Available data section start
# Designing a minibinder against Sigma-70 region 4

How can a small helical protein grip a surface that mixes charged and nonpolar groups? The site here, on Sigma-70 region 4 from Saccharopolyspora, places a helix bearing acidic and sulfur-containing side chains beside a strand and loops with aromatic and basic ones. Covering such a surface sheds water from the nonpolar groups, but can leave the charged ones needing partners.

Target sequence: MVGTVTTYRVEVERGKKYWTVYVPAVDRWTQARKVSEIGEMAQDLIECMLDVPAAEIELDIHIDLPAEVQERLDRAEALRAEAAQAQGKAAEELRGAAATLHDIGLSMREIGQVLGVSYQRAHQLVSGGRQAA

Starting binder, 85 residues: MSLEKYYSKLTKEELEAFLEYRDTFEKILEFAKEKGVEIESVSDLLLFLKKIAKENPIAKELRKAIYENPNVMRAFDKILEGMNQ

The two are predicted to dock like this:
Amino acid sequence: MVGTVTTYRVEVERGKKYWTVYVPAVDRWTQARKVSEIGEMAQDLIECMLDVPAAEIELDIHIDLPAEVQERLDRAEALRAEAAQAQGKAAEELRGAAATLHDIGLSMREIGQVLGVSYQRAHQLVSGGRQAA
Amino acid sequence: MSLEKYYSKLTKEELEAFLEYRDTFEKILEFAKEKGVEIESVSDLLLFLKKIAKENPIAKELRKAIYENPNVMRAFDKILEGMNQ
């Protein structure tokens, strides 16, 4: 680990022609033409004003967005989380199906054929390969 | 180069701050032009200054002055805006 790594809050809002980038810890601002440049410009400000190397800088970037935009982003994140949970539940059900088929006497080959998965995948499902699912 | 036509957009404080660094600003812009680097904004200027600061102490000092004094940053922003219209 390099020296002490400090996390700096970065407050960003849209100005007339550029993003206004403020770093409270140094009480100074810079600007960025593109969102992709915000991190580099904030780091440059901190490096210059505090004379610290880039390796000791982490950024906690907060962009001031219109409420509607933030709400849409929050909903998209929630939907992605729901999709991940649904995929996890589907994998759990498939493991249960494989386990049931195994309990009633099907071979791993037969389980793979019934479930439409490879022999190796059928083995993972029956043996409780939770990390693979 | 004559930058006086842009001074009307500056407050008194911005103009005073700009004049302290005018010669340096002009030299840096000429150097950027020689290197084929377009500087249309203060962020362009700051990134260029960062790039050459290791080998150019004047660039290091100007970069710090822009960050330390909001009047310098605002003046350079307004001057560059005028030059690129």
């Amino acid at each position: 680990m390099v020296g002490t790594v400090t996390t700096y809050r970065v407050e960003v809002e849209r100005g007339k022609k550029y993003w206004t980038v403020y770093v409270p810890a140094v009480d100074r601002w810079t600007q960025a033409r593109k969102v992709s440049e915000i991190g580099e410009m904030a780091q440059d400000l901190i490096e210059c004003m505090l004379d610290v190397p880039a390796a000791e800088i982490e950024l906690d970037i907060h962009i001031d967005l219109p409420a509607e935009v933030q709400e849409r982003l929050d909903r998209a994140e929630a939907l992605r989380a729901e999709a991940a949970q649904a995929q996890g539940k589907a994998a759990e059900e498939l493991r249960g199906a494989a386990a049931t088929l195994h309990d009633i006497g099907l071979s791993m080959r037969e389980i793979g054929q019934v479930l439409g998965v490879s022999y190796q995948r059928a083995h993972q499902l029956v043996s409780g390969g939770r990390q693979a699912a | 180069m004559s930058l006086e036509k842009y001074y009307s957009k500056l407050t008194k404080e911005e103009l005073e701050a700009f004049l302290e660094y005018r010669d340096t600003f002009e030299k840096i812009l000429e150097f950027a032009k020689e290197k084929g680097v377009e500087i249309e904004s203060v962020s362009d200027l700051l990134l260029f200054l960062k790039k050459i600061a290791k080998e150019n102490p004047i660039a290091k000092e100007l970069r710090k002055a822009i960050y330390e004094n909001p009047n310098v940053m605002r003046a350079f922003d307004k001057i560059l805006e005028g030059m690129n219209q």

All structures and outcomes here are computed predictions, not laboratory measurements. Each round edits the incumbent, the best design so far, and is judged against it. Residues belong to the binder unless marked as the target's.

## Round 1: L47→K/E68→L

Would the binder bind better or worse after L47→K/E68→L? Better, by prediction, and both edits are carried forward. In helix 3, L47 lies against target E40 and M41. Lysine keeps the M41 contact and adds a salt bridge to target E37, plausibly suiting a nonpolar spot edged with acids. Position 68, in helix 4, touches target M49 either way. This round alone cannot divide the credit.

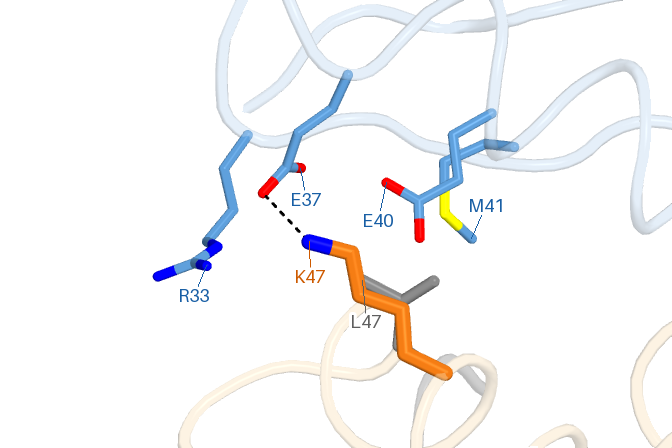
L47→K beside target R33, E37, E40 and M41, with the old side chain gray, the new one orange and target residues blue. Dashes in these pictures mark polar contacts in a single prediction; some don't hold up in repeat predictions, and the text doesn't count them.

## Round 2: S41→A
Available data section end
Available data section start
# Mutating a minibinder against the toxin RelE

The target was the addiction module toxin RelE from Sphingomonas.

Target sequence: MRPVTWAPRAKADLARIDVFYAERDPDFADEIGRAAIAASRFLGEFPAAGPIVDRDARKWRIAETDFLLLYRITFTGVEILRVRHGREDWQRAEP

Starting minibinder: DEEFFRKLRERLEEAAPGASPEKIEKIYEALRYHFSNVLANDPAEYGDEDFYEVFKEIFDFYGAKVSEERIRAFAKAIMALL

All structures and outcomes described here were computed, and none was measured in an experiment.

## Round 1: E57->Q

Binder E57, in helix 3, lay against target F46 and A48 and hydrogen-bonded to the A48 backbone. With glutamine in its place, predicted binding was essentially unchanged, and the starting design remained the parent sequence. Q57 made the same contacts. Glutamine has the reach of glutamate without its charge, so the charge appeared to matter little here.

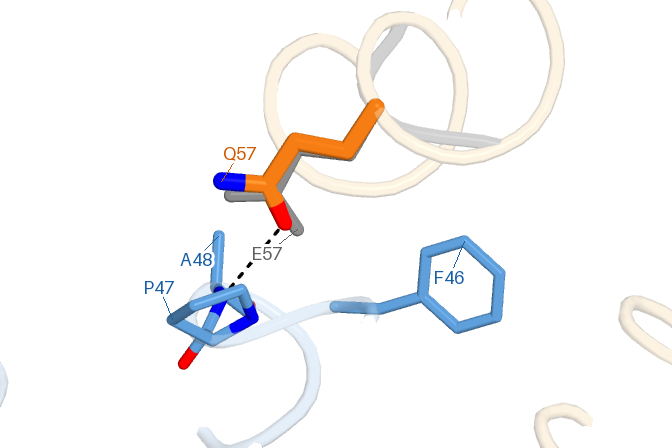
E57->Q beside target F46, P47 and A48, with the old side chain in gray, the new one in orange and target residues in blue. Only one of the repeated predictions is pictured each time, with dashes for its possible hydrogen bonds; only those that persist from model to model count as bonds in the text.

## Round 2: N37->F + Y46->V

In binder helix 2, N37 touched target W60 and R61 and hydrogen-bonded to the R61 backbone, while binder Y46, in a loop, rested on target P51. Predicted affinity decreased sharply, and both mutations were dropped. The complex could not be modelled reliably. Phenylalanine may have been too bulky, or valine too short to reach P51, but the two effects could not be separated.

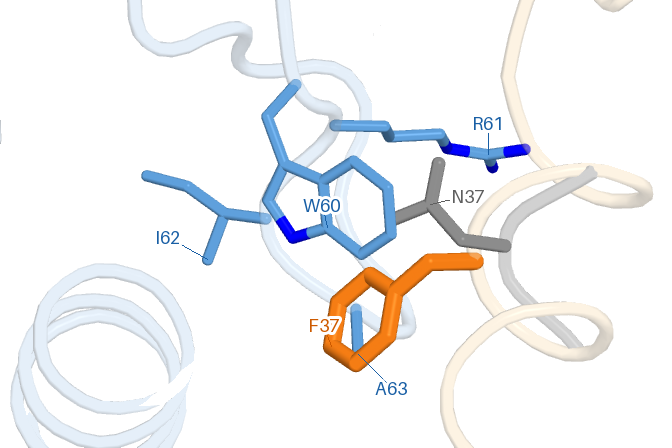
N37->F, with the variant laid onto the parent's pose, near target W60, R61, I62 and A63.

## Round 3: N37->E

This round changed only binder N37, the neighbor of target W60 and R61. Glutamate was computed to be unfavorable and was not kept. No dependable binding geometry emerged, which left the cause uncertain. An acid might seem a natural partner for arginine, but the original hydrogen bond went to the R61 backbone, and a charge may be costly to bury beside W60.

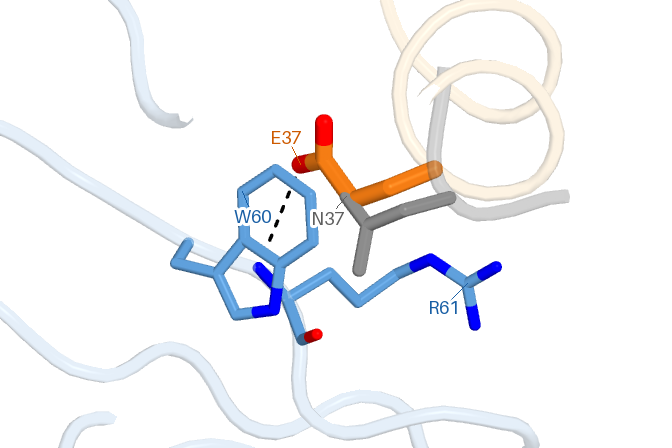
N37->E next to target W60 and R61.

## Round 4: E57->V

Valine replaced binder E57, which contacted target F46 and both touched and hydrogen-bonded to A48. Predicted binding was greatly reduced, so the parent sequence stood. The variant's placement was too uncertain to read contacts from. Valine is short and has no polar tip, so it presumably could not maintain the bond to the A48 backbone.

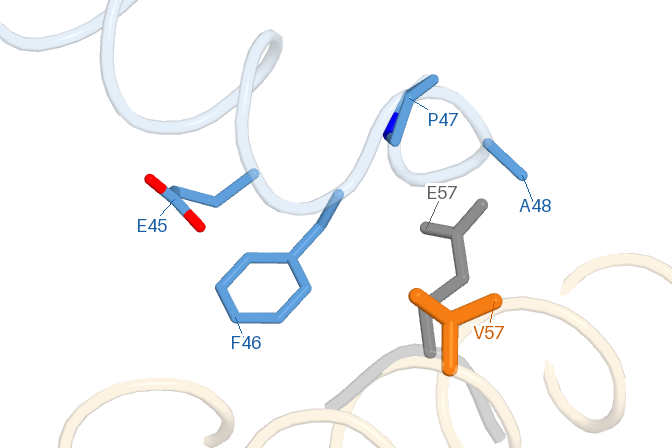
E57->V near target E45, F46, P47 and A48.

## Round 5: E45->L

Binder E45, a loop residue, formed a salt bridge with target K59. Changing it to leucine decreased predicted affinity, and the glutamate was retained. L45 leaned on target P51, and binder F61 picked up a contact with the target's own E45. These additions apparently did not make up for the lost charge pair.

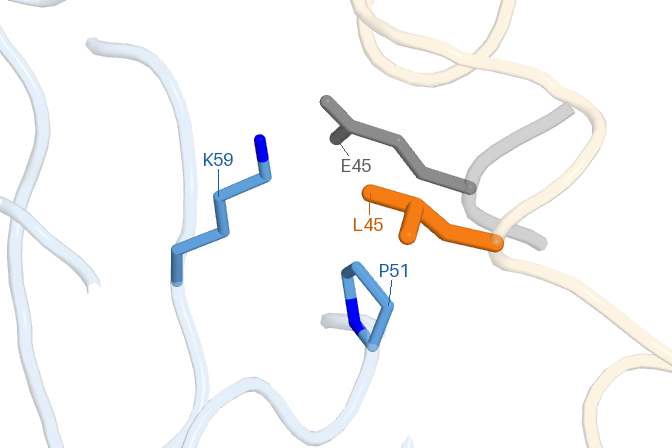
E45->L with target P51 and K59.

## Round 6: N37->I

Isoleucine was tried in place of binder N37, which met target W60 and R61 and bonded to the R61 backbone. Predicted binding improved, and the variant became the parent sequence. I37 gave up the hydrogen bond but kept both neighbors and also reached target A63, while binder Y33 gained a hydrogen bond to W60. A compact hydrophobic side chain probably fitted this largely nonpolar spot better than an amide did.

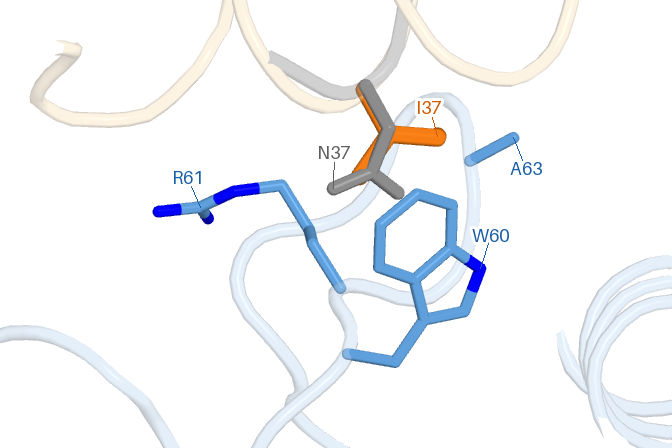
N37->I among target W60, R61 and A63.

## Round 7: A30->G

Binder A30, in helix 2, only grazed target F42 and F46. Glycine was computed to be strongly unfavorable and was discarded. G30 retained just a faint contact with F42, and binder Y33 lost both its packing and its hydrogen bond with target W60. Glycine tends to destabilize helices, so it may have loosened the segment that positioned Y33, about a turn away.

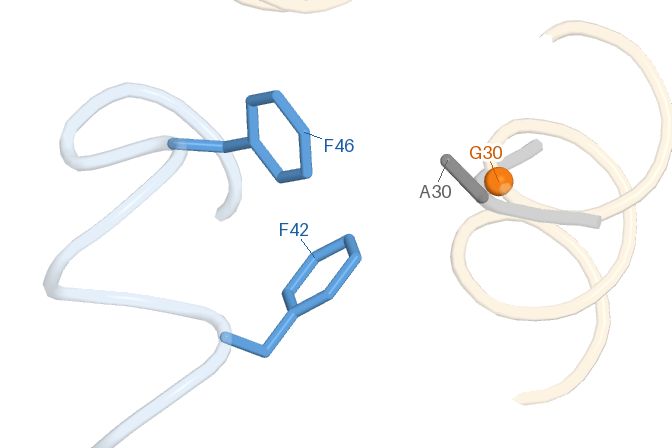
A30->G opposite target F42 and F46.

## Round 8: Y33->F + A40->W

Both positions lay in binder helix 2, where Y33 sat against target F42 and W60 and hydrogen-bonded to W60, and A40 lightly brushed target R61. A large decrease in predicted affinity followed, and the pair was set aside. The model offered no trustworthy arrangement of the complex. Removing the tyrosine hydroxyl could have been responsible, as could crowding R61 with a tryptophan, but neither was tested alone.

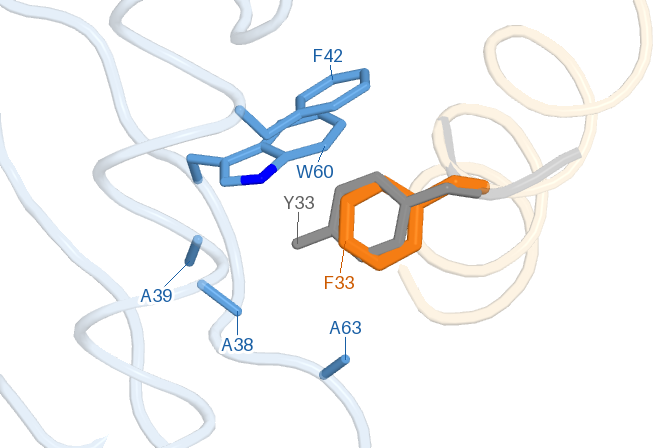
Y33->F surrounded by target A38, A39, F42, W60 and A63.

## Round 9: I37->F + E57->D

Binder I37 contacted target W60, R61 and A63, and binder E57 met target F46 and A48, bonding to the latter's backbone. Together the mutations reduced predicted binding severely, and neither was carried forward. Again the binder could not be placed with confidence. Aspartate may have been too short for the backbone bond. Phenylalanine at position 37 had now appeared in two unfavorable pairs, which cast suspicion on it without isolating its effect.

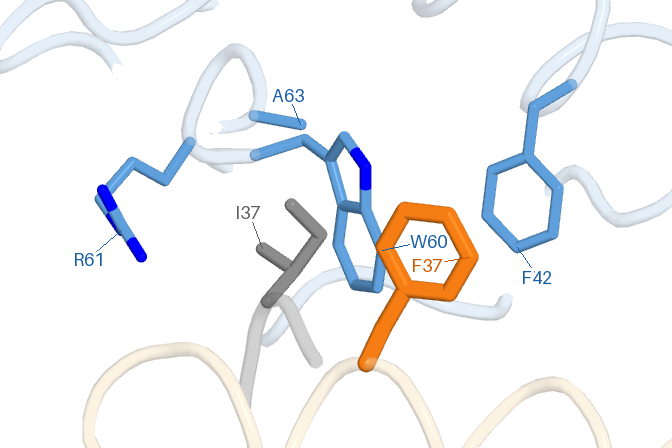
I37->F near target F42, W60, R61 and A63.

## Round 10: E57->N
Available data section end
Available data section start
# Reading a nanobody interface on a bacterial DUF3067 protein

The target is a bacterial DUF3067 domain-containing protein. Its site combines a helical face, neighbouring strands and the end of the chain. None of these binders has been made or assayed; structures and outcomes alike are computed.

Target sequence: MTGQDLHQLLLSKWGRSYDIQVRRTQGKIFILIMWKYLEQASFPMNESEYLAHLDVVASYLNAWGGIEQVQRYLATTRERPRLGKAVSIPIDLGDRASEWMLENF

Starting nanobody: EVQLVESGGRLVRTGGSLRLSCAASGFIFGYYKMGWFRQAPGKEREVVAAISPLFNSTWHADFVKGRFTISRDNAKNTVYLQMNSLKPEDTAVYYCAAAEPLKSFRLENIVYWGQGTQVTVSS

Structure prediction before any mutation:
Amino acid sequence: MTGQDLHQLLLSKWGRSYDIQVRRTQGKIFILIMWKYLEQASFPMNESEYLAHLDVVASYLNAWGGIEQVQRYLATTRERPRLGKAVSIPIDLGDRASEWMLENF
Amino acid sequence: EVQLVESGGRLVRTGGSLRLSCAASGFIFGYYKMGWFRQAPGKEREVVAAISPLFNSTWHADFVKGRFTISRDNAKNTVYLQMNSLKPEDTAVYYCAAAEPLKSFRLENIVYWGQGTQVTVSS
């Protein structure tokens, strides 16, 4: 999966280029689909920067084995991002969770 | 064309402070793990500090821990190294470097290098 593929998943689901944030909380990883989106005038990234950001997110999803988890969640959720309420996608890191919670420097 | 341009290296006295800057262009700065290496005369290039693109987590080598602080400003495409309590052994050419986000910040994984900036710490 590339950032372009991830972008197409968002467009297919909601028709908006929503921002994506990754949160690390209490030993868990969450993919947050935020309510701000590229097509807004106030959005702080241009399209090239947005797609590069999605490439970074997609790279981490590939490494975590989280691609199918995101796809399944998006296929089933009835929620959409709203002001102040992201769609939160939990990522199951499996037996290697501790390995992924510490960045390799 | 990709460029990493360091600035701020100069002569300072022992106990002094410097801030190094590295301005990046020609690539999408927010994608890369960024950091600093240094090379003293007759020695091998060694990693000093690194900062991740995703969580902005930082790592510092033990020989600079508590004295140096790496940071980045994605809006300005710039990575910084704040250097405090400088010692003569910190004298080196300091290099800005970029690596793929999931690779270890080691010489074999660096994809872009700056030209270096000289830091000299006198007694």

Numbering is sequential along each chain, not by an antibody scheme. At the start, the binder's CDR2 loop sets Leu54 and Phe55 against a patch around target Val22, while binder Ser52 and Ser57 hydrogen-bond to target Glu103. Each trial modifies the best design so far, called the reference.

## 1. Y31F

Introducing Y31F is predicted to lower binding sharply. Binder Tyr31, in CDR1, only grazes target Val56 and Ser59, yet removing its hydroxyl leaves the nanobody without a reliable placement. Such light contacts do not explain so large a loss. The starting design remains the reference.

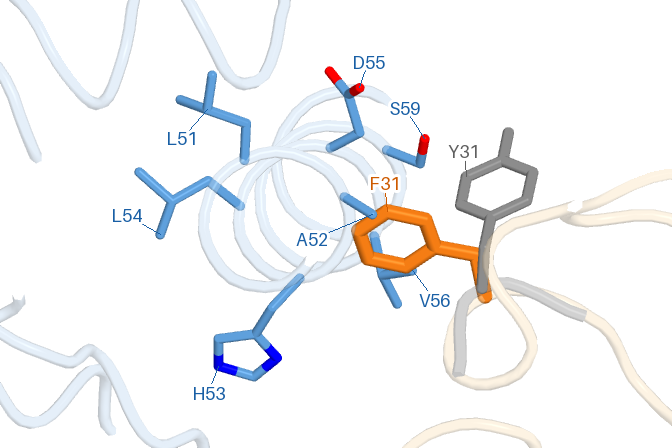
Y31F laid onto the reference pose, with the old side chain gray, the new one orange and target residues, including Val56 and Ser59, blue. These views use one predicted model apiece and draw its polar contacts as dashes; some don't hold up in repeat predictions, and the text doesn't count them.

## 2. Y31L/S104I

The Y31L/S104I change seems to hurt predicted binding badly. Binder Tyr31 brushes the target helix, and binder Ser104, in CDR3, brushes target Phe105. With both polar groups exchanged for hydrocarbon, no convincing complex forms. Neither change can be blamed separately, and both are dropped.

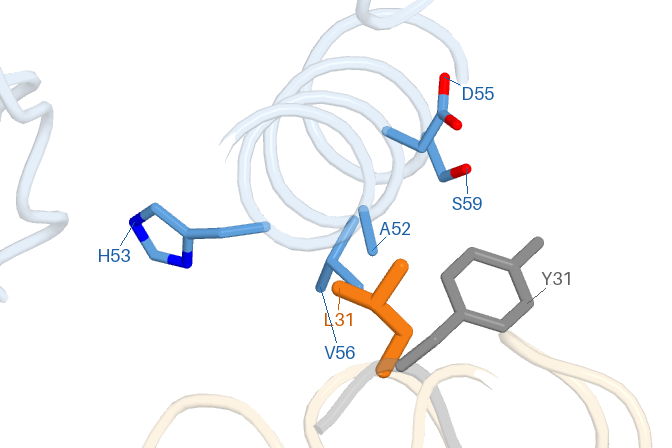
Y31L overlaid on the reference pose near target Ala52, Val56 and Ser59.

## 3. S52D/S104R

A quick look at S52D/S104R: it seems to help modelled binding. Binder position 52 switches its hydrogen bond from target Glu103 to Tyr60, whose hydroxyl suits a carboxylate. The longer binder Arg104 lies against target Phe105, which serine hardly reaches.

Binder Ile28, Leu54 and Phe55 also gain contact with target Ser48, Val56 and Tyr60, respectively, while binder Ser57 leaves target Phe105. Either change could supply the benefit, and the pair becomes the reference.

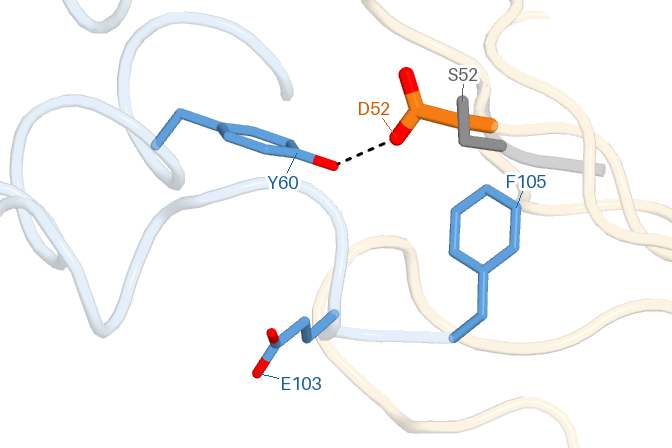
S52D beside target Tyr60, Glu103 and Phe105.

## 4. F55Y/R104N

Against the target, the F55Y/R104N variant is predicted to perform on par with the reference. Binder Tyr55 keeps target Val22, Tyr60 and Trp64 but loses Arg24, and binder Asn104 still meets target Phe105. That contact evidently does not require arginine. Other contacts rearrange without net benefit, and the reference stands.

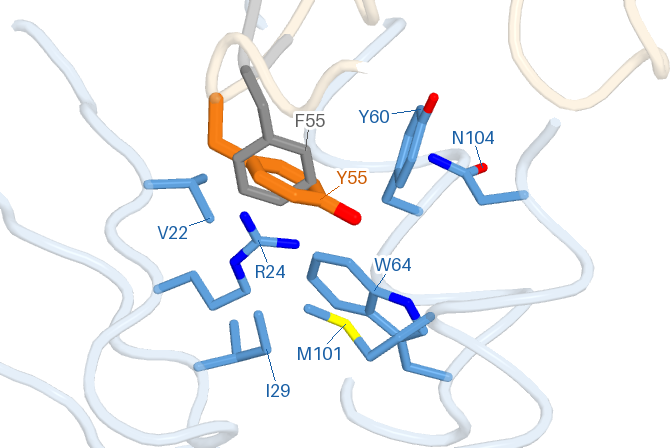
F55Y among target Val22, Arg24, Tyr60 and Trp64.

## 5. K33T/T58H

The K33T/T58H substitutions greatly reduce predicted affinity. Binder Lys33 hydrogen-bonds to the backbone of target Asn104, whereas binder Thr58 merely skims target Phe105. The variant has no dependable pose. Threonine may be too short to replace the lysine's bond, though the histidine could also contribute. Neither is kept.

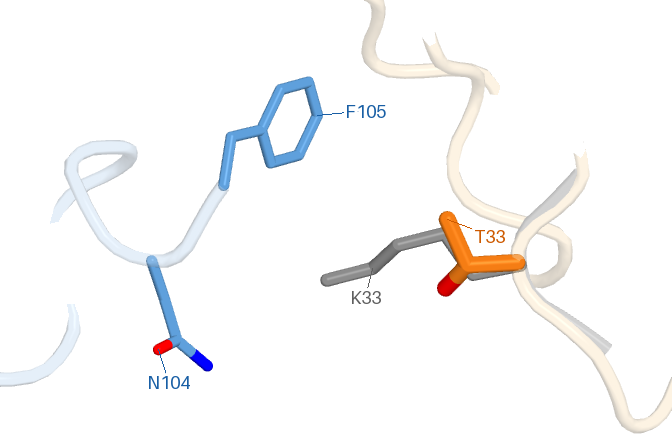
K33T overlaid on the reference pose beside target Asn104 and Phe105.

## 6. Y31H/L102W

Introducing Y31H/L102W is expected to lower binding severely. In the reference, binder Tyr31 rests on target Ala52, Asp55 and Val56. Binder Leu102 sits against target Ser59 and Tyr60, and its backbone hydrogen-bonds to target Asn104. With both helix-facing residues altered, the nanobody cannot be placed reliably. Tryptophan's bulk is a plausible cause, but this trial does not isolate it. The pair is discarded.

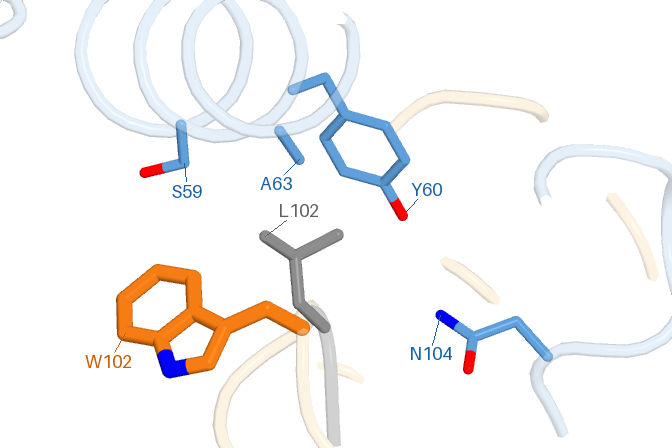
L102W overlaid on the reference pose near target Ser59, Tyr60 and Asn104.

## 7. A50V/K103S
Available data section end
About this exercise:
Taking the records above, print only and exactly the lines from the line with "## 6. Y31H/L102W" to the line with "## 7. A50V/K103S", both kept, and exclude pictures.

Response area:
## 6. Y31H/L102W

Introducing Y31H/L102W is expected to lower binding severely. In the reference, binder Tyr31 rests on target Ala52, Asp55 and Val56. Binder Leu102 sits against target Ser59 and Tyr60, and its backbone hydrogen-bonds to target Asn104. With both helix-facing residues altered, the nanobody cannot be placed reliably. Tryptophan's bulk is a plausible cause, but this trial does not isolate it. The pair is discarded.

L102W overlaid on the reference pose near target Ser59, Tyr60 and Asn104.

## 7. A50V/K103S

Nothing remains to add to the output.